[Provided data]

BEGIN

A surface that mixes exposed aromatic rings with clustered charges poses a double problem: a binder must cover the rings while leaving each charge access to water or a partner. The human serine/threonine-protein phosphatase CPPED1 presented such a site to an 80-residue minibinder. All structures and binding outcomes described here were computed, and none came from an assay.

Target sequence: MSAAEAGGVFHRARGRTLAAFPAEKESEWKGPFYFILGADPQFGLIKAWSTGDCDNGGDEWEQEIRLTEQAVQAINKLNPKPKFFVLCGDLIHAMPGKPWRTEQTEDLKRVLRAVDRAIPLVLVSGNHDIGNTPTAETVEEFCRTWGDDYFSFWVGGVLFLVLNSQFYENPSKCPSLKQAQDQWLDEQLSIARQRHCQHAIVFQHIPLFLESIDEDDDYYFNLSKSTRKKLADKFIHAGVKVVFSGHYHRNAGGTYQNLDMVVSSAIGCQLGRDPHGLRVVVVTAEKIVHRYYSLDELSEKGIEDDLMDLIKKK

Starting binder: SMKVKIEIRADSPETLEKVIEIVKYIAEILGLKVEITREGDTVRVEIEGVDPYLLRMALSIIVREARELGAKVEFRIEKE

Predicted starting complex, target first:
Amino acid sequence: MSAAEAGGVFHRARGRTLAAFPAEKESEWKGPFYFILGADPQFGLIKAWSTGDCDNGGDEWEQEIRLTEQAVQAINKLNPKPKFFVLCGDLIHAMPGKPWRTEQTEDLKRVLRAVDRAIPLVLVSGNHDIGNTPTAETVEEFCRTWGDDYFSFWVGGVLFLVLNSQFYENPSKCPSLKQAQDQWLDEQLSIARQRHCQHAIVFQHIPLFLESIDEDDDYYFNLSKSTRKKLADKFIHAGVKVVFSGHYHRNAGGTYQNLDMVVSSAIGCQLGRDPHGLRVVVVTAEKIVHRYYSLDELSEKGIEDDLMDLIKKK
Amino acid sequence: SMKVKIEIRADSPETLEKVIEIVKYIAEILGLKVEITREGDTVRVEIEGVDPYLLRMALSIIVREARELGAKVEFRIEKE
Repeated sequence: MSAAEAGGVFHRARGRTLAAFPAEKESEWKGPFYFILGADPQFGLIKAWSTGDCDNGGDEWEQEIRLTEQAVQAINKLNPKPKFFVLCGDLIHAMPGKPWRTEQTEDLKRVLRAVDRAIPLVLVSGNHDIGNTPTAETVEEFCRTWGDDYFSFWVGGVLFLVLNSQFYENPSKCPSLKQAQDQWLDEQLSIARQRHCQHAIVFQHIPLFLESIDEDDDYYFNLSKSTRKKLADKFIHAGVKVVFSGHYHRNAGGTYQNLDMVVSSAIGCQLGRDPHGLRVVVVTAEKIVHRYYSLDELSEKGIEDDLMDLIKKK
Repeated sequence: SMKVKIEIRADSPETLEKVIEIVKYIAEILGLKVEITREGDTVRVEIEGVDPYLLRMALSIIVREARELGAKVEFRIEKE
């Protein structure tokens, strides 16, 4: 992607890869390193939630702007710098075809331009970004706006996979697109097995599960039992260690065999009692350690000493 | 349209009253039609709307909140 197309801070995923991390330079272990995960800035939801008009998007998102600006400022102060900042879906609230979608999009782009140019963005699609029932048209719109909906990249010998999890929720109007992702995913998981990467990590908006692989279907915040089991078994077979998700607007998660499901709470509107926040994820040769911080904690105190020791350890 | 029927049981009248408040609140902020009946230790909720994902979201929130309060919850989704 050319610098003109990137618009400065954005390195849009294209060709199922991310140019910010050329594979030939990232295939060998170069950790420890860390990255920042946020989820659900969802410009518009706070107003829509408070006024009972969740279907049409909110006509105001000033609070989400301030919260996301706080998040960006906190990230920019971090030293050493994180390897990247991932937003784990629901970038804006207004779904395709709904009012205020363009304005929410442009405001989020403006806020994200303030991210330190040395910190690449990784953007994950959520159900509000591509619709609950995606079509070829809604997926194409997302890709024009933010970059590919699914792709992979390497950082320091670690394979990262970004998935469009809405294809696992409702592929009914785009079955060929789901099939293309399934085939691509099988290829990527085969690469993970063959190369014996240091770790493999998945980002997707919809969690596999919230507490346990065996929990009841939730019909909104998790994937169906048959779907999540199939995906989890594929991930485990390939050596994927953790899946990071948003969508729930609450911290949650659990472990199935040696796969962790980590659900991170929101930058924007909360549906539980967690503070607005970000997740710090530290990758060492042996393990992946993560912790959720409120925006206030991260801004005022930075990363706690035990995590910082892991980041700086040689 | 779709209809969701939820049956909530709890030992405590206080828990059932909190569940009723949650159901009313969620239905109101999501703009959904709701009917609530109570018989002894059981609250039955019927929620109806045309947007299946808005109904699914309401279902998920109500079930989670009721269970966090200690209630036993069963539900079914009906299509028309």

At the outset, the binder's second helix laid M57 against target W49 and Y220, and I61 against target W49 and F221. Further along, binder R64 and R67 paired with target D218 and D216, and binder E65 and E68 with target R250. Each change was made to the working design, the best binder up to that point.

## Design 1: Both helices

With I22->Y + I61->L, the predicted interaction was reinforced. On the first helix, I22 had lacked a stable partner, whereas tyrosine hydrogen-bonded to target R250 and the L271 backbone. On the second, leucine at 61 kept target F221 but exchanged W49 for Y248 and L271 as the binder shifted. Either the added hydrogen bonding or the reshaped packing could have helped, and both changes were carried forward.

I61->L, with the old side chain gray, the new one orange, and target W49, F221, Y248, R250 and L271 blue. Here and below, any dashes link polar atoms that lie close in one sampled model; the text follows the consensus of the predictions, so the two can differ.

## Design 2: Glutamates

END
BEGIN

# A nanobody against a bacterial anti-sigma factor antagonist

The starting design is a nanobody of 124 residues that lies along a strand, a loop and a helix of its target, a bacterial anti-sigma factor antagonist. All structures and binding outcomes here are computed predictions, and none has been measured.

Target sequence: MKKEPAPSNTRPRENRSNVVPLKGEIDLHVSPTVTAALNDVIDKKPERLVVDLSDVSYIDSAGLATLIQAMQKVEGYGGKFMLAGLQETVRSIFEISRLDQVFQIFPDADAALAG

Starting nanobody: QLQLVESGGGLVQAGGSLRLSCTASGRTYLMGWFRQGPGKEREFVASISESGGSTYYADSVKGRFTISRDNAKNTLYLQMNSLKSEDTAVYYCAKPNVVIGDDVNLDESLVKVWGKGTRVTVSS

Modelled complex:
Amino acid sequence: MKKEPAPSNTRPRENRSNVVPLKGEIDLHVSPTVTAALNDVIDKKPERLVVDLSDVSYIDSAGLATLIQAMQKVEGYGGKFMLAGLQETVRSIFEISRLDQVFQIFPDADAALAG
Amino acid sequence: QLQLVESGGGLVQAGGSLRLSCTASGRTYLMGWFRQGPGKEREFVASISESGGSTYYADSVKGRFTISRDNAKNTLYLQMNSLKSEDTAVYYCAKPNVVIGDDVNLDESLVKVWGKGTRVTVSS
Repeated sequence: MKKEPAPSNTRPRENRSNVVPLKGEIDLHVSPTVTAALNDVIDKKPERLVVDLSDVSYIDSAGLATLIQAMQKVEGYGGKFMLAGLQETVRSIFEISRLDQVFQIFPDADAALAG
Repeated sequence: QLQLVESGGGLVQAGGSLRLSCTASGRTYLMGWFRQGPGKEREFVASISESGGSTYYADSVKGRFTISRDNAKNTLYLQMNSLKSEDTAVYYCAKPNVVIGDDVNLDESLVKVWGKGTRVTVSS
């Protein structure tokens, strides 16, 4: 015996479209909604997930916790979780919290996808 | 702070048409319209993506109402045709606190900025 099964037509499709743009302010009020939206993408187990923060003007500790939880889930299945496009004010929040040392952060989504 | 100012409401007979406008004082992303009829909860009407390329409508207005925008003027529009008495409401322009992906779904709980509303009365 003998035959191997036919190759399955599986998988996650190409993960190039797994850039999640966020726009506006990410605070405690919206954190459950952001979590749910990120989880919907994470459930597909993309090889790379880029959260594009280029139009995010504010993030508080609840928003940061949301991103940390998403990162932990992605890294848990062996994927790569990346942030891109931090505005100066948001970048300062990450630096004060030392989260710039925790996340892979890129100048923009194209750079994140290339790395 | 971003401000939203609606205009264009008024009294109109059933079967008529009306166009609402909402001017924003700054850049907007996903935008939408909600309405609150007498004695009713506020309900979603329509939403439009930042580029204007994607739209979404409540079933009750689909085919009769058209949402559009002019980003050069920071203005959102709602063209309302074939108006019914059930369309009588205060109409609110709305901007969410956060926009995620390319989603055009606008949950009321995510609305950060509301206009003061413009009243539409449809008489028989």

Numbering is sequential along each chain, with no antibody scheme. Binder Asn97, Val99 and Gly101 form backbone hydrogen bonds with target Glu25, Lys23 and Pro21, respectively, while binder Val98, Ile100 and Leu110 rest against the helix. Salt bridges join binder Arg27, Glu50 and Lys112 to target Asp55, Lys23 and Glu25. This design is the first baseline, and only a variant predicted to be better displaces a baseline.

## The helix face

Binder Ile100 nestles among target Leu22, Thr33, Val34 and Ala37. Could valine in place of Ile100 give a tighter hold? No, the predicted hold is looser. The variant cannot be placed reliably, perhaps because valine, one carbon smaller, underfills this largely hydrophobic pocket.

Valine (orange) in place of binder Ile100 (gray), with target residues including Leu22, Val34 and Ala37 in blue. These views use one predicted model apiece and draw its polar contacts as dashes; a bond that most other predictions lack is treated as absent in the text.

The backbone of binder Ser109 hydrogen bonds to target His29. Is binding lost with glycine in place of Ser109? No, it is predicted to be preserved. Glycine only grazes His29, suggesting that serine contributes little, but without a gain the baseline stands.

END

[What to produce] Read through the entries and copy each line in which "dashes" appears.

[Reply]
I61->L, with the old side chain gray, the new one orange, and target W49, F221, Y248, R250 and L271 blue. Here and below, any dashes link polar atoms that lie close in one sampled model; the text follows the consensus of the predictions, so the two can differ.
Valine (orange) in place of binder Ile100 (gray), with target residues including Leu22, Val34 and Ala37 in blue. These views use one predicted model apiece and draw its polar contacts as dashes; a bond that most other predictions lack is treated as absent in the text.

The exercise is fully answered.